- Prompt -
Copy the data exactly; pictures stay out of the copy.
★ ★ ★ ★
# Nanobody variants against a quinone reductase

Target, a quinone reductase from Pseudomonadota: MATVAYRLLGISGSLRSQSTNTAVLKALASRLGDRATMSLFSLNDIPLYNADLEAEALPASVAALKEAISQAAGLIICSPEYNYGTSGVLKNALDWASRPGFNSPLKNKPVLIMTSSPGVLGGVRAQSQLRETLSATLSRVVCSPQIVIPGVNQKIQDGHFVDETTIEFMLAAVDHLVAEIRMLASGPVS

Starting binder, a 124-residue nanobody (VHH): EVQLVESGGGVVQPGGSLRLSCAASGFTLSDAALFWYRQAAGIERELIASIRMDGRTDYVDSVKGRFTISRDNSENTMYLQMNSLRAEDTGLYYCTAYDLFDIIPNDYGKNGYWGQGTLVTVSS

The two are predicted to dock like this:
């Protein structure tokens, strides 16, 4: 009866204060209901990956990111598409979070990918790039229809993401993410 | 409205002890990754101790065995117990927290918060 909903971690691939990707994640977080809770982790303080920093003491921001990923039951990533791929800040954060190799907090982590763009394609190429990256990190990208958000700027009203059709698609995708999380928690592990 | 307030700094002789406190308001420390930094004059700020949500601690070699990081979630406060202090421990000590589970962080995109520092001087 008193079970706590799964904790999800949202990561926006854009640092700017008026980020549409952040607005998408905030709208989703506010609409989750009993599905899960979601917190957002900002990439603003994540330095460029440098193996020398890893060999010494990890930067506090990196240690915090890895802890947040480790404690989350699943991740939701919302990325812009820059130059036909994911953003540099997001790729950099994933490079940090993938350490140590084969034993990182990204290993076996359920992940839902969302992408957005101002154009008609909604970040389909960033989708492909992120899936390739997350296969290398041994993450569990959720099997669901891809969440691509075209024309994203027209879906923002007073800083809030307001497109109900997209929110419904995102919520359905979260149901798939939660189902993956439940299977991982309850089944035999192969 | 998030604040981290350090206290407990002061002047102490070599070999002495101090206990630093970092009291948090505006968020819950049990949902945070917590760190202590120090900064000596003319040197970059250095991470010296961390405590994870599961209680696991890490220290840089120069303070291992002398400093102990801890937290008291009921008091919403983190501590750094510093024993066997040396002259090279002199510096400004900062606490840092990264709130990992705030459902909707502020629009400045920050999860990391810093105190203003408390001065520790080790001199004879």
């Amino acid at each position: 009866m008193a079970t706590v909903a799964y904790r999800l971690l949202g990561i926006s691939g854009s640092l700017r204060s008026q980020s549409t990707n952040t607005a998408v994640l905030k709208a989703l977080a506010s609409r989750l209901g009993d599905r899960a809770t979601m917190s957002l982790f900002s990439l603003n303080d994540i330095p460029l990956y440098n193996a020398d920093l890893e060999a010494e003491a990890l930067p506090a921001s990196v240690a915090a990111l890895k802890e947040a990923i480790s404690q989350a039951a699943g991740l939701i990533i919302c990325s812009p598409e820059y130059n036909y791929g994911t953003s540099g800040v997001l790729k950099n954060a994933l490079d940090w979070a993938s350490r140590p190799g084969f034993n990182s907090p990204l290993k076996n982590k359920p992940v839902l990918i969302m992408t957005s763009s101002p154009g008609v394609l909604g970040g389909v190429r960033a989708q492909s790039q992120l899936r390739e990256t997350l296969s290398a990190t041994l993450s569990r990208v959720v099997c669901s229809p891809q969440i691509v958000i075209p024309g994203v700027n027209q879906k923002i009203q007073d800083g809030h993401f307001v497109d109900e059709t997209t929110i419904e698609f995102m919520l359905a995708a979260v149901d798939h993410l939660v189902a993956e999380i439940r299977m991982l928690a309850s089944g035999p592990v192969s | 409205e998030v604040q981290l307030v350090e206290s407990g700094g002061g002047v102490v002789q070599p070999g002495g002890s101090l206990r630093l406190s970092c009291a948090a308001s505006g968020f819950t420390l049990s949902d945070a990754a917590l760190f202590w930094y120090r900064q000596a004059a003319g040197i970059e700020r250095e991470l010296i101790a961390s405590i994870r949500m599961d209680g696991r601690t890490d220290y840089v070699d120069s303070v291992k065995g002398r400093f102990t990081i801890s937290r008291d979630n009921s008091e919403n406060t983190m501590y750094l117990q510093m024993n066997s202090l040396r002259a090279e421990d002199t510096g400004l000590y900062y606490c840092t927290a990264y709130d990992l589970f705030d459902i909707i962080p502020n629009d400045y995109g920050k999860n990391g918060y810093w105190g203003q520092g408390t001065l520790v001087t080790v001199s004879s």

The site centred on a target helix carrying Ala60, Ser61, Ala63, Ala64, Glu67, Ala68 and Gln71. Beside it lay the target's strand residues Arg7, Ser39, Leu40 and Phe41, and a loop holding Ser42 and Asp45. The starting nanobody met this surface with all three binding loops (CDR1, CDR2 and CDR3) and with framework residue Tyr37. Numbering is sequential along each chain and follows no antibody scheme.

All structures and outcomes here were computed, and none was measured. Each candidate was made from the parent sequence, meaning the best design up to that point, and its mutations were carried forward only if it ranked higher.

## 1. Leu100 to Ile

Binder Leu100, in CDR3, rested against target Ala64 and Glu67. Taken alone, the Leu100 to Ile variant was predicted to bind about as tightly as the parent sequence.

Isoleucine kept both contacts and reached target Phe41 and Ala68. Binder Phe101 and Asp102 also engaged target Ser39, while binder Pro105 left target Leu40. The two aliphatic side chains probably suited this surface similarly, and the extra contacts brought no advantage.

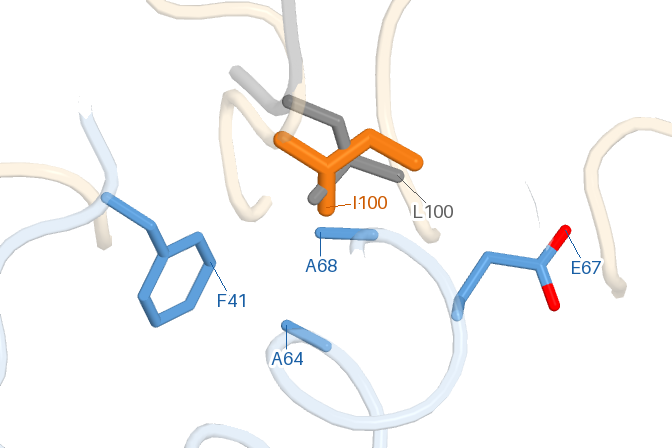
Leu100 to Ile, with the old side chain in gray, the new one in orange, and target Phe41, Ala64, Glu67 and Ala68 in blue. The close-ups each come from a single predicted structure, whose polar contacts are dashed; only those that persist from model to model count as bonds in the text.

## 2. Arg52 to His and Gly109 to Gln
★ ★ ★ ★
- Answer to this task -
# Nanobody variants against a quinone reductase

Target, a quinone reductase from Pseudomonadota: MATVAYRLLGISGSLRSQSTNTAVLKALASRLGDRATMSLFSLNDIPLYNADLEAEALPASVAALKEAISQAAGLIICSPEYNYGTSGVLKNALDWASRPGFNSPLKNKPVLIMTSSPGVLGGVRAQSQLRETLSATLSRVVCSPQIVIPGVNQKIQDGHFVDETTIEFMLAAVDHLVAEIRMLASGPVS

Starting binder, a 124-residue nanobody (VHH): EVQLVESGGGVVQPGGSLRLSCAASGFTLSDAALFWYRQAAGIERELIASIRMDGRTDYVDSVKGRFTISRDNSENTMYLQMNSLRAEDTGLYYCTAYDLFDIIPNDYGKNGYWGQGTLVTVSS

The two are predicted to dock like this:
């Protein structure tokens, strides 16, 4: 009866204060209901990956990111598409979070990918790039229809993401993410 | 409205002890990754101790065995117990927290918060 909903971690691939990707994640977080809770982790303080920093003491921001990923039951990533791929800040954060190799907090982590763009394609190429990256990190990208958000700027009203059709698609995708999380928690592990 | 307030700094002789406190308001420390930094004059700020949500601690070699990081979630406060202090421990000590589970962080995109520092001087 008193079970706590799964904790999800949202990561926006854009640092700017008026980020549409952040607005998408905030709208989703506010609409989750009993599905899960979601917190957002900002990439603003994540330095460029440098193996020398890893060999010494990890930067506090990196240690915090890895802890947040480790404690989350699943991740939701919302990325812009820059130059036909994911953003540099997001790729950099994933490079940090993938350490140590084969034993990182990204290993076996359920992940839902969302992408957005101002154009008609909604970040389909960033989708492909992120899936390739997350296969290398041994993450569990959720099997669901891809969440691509075209024309994203027209879906923002007073800083809030307001497109109900997209929110419904995102919520359905979260149901798939939660189902993956439940299977991982309850089944035999192969 | 998030604040981290350090206290407990002061002047102490070599070999002495101090206990630093970092009291948090505006968020819950049990949902945070917590760190202590120090900064000596003319040197970059250095991470010296961390405590994870599961209680696991890490220290840089120069303070291992002398400093102990801890937290008291009921008091919403983190501590750094510093024993066997040396002259090279002199510096400004900062606490840092990264709130990992705030459902909707502020629009400045920050999860990391810093105190203003408390001065520790080790001199004879």
């Amino acid at each position: 009866m008193a079970t706590v909903a799964y904790r999800l971690l949202g990561i926006s691939g854009s640092l700017r204060s008026q980020s549409t990707n952040t607005a998408v994640l905030k709208a989703l977080a506010s609409r989750l209901g009993d599905r899960a809770t979601m917190s957002l982790f900002s990439l603003n303080d994540i330095p460029l990956y440098n193996a020398d920093l890893e060999a010494e003491a990890l930067p506090a921001s990196v240690a915090a990111l890895k802890e947040a990923i480790s404690q989350a039951a699943g991740l939701i990533i919302c990325s812009p598409e820059y130059n036909y791929g994911t953003s540099g800040v997001l790729k950099n954060a994933l490079d940090w979070a993938s350490r140590p190799g084969f034993n990182s907090p990204l290993k076996n982590k359920p992940v839902l990918i969302m992408t957005s763009s101002p154009g008609v394609l909604g970040g389909v190429r960033a989708q492909s790039q992120l899936r390739e990256t997350l296969s290398a990190t041994l993450s569990r990208v959720v099997c669901s229809p891809q969440i691509v958000i075209p024309g994203v700027n027209q879906k923002i009203q007073d800083g809030h993401f307001v497109d109900e059709t997209t929110i419904e698609f995102m919520l359905a995708a979260v149901d798939h993410l939660v189902a993956e999380i439940r299977m991982l928690a309850s089944g035999p592990v192969s | 409205e998030v604040q981290l307030v350090e206290s407990g700094g002061g002047v102490v002789q070599p070999g002495g002890s101090l206990r630093l406190s970092c009291a948090a308001s505006g968020f819950t420390l049990s949902d945070a990754a917590l760190f202590w930094y120090r900064q000596a004059a003319g040197i970059e700020r250095e991470l010296i101790a961390s405590i994870r949500m599961d209680g696991r601690t890490d220290y840089v070699d120069s303070v291992k065995g002398r400093f102990t990081i801890s937290r008291d979630n009921s008091e919403n406060t983190m501590y750094l117990q510093m024993n066997s202090l040396r002259a090279e421990d002199t510096g400004l000590y900062y606490c840092t927290a990264y709130d990992l589970f705030d459902i909707i962080p502020n629009d400045y995109g920050k999860n990391g918060y810093w105190g203003q520092g408390t001065l520790v001087t080790v001199s004879s």

The site centred on a target helix carrying Ala60, Ser61, Ala63, Ala64, Glu67, Ala68 and Gln71. Beside it lay the target's strand residues Arg7, Ser39, Leu40 and Phe41, and a loop holding Ser42 and Asp45. The starting nanobody met this surface with all three binding loops (CDR1, CDR2 and CDR3) and with framework residue Tyr37. Numbering is sequential along each chain and follows no antibody scheme.

All structures and outcomes here were computed, and none was measured. Each candidate was made from the parent sequence, meaning the best design up to that point, and its mutations were carried forward only if it ranked higher.

## 1. Leu100 to Ile

Binder Leu100, in CDR3, rested against target Ala64 and Glu67. Taken alone, the Leu100 to Ile variant was predicted to bind about as tightly as the parent sequence.

Isoleucine kept both contacts and reached target Phe41 and Ala68. Binder Phe101 and Asp102 also engaged target Ser39, while binder Pro105 left target Leu40. The two aliphatic side chains probably suited this surface similarly, and the extra contacts brought no advantage.

Leu100 to Ile, with the old side chain in gray, the new one in orange, and target Phe41, Ala64, Glu67 and Ala68 in blue. The close-ups each come from a single predicted structure, whose polar contacts are dashed; only those that persist from model to model count as bonds in the text.

## 2. Arg52 to His and Gly109 to Gln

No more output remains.